WEARING CONTACT LENSES AFTER SURGERY

Though most cataract surgeries severely reduce or eliminate the need for corrective lenses, there are still various scenarios wherein patients may benefit from the use of contact lenses. At times, post-cataract visual outcomes still leave a residual need for some form of correction. One month after cataract surgery, if the eye has healed properly, the patient may begin wearing contact lenses again. Those patients who still need distance correction may wear contact lenses with reading glasses over them for near or computer use or a multifocal option. More often than not, patients will not need distance correction, so the prescriber may opt for a multifocal design or monovision fit. Multifocal contact lenses, even with little or no distance correction, offer patients an option to be able to focus well at all distances without the hindrance of eyeglasses.
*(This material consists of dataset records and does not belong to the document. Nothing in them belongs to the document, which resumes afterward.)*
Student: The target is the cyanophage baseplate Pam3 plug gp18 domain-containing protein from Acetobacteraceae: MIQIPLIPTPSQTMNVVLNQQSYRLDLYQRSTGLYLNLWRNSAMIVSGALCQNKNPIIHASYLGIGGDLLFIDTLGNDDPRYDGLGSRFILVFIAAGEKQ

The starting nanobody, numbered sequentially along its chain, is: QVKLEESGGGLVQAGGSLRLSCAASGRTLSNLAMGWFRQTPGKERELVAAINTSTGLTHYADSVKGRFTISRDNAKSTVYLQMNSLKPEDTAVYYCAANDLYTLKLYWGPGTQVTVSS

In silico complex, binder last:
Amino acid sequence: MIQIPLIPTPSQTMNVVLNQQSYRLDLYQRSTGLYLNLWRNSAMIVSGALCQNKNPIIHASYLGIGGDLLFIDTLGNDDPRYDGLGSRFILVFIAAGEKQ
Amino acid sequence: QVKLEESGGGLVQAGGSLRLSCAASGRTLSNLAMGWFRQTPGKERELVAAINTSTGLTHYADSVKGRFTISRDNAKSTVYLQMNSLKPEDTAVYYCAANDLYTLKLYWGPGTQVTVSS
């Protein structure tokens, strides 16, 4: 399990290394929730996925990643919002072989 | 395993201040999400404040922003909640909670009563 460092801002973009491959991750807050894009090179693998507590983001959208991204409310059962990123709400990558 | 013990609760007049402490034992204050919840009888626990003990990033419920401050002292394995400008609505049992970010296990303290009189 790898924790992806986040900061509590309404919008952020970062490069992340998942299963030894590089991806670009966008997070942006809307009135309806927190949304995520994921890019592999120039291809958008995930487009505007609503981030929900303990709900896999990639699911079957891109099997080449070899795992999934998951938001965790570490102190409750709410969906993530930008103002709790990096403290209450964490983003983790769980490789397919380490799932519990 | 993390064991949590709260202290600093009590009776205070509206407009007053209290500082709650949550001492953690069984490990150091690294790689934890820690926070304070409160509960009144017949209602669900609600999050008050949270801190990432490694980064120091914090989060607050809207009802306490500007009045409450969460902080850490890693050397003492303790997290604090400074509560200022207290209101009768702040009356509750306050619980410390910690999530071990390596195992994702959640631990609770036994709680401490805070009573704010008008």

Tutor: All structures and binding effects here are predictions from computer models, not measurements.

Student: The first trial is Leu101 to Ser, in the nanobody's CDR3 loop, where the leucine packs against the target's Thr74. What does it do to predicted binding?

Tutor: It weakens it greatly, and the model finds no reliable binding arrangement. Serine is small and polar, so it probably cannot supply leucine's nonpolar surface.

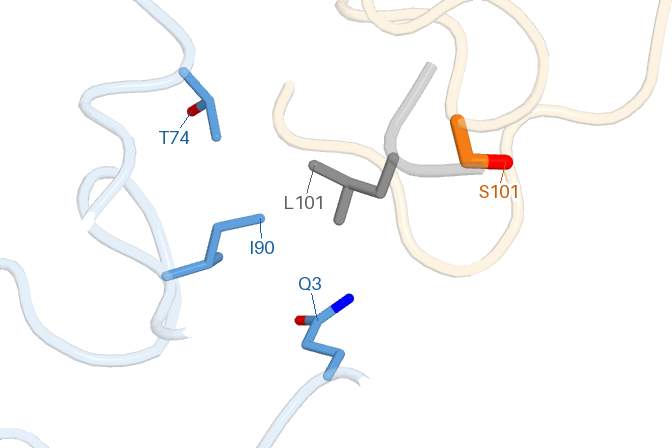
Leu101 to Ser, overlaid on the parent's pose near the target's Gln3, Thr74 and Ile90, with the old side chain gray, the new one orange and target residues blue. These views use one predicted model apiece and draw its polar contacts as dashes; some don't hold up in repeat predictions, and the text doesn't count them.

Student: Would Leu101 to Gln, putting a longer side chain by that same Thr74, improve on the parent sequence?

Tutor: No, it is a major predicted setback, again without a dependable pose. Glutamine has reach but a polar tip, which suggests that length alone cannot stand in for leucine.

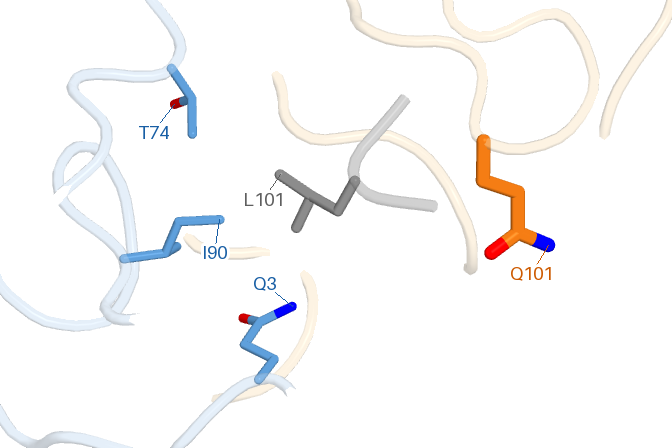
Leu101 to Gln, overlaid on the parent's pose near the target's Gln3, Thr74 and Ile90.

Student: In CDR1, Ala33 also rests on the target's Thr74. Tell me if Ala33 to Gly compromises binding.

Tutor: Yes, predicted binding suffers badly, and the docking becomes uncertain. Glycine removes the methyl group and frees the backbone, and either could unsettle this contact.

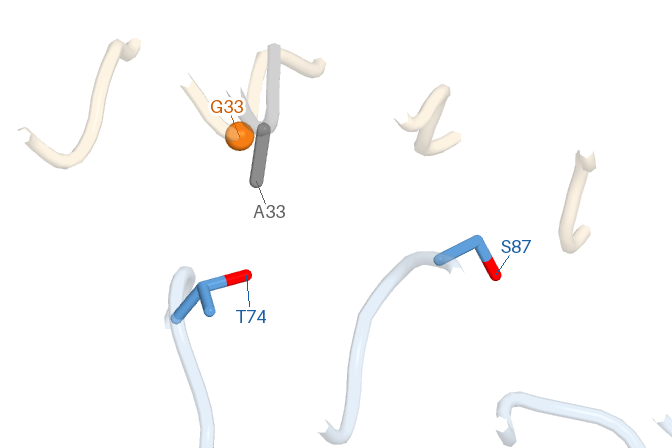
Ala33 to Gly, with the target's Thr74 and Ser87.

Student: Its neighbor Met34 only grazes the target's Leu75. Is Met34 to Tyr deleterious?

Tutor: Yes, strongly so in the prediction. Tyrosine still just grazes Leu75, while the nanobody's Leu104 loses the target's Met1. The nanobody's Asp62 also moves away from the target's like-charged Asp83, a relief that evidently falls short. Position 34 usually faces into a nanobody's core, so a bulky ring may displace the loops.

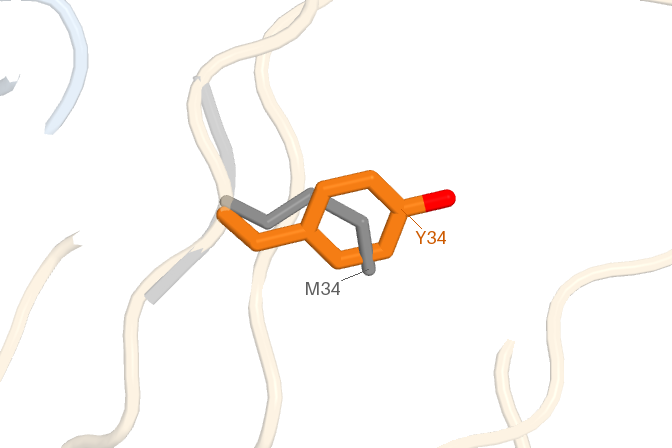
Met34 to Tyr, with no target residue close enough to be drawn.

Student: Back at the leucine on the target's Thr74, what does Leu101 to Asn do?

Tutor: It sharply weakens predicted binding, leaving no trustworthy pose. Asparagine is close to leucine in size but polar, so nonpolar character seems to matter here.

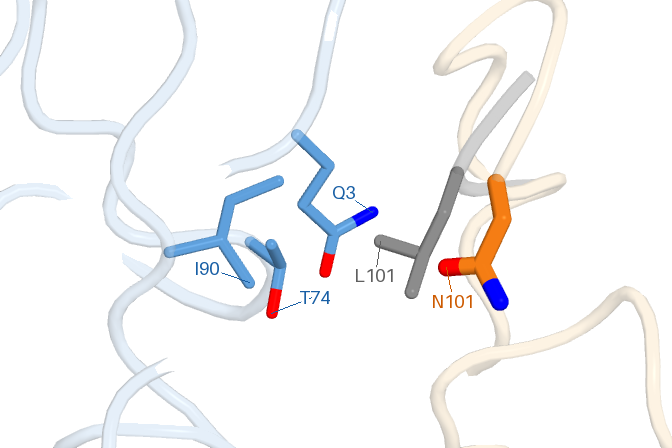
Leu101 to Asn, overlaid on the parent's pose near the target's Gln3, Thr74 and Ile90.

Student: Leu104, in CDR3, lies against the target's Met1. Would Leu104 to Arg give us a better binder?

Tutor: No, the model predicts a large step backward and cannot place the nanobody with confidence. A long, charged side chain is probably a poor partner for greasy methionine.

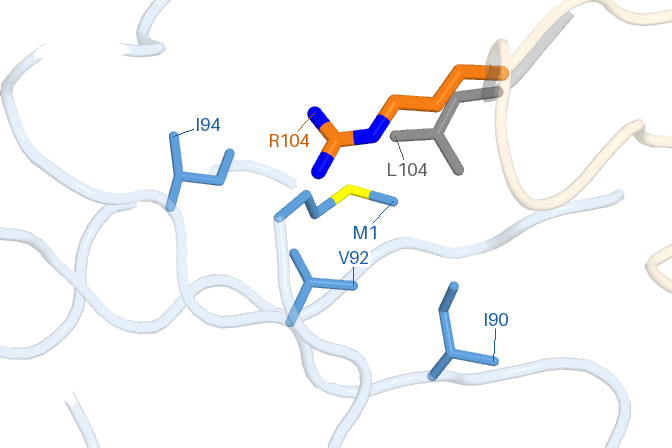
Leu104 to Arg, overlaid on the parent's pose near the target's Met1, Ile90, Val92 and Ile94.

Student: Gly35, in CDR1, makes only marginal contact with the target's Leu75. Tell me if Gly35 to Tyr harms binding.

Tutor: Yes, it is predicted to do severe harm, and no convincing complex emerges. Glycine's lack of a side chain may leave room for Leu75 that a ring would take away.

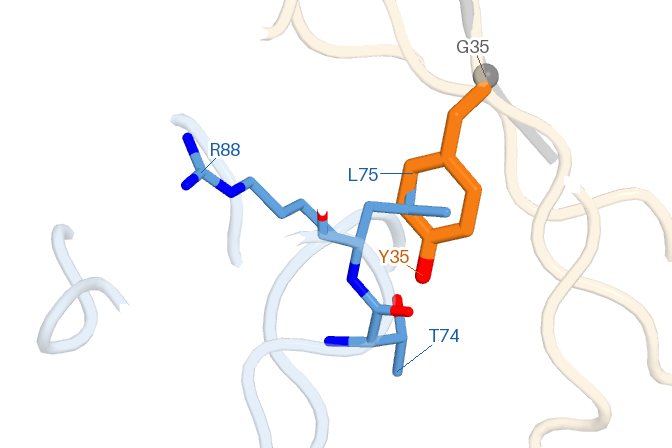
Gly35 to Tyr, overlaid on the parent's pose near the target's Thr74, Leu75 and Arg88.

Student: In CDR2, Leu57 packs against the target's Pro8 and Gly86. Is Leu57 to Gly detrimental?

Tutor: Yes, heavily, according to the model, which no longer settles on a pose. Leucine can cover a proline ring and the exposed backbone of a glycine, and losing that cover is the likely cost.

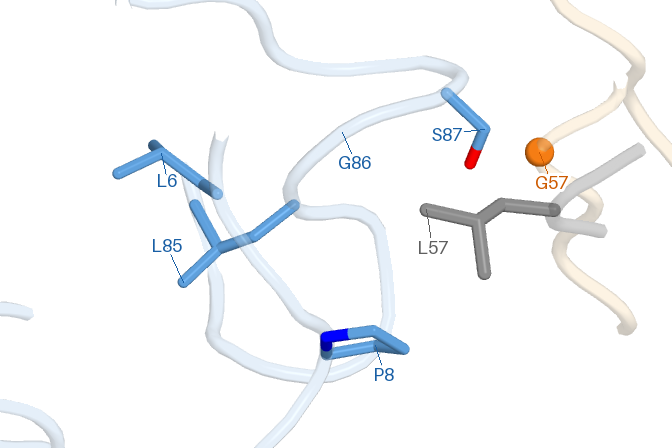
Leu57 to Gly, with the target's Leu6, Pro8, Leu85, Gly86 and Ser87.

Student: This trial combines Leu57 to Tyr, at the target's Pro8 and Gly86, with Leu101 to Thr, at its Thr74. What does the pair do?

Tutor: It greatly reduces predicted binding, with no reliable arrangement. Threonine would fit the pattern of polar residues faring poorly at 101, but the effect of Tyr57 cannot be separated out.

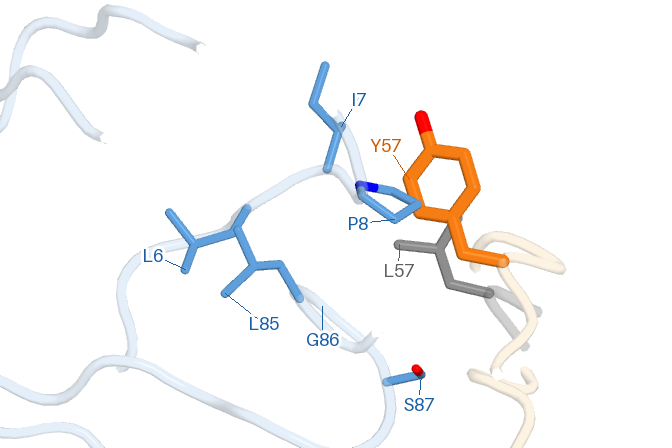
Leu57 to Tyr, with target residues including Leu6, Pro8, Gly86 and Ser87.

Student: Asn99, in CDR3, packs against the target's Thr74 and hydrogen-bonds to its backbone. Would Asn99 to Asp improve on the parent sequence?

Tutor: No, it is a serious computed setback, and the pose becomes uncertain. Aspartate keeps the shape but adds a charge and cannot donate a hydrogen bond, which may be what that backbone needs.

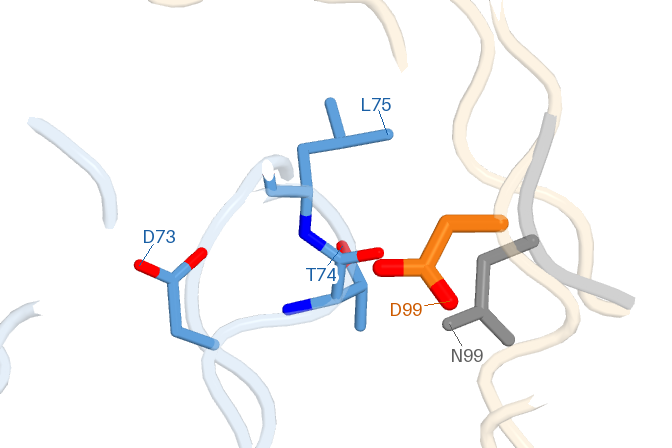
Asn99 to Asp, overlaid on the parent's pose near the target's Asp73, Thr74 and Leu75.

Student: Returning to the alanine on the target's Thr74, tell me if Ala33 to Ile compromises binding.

These lenses have improved rapidly over the last decade; however, they still require proper fitting to ensure that they behave properly on the eye. Some patients prefer monovision. This is when a patient only wears one contact lens—which will generally be for up close correction. The brain will learn to choose which image it prefers, but this takes time, willingness and patience. Monovision is a definite compromise, as binocular depth perception is challenged. Other options, such as modified monovision, are also used where a patient may wear a multifocal lens and make a single vision contact in the opposing eye. Inquiring about the patient’s specific lifestyle habits will help guide the contact lens fitting process. For example, a patient who spends eight hours a day working on a computer may not appreciate the compromised vision that a monocular fit may offer.

CONCLUSION

With cataract cases on the rise, there is an evergrowing need for eyecare professionals who understand and can communicate with patients regarding their care. As our population ages and individuals live longer lives than ever, this is translating into an overabundance of patients with questions surrounding their unique visual situation. With modern technology and years of surgical advancements, what once was a blinding, life-altering condition is now easily treated with minimal risk of complications. From the barbaric couching procedures of long ago to the present micro-surgeries, there has been a whirlwind of progression. The future of cataract care is even brighter, with scientists working to develop intraocular lenses with autofocusing mechanisms. Newer trifocaltype IOLs are already available. The advent of newer contact lens materials has made fitting patients’ post-surgery a safe and healthy option; however, with the refractive outcomes of most cataract cases, this can be a trying process. Many times, patients experience wonderful distance correction yet must negotiate their inability to accommodate. This only highlights the need for proper patient education. Patients who understand their prognosis and limitations are much more likely to be pleased with their visual outcome.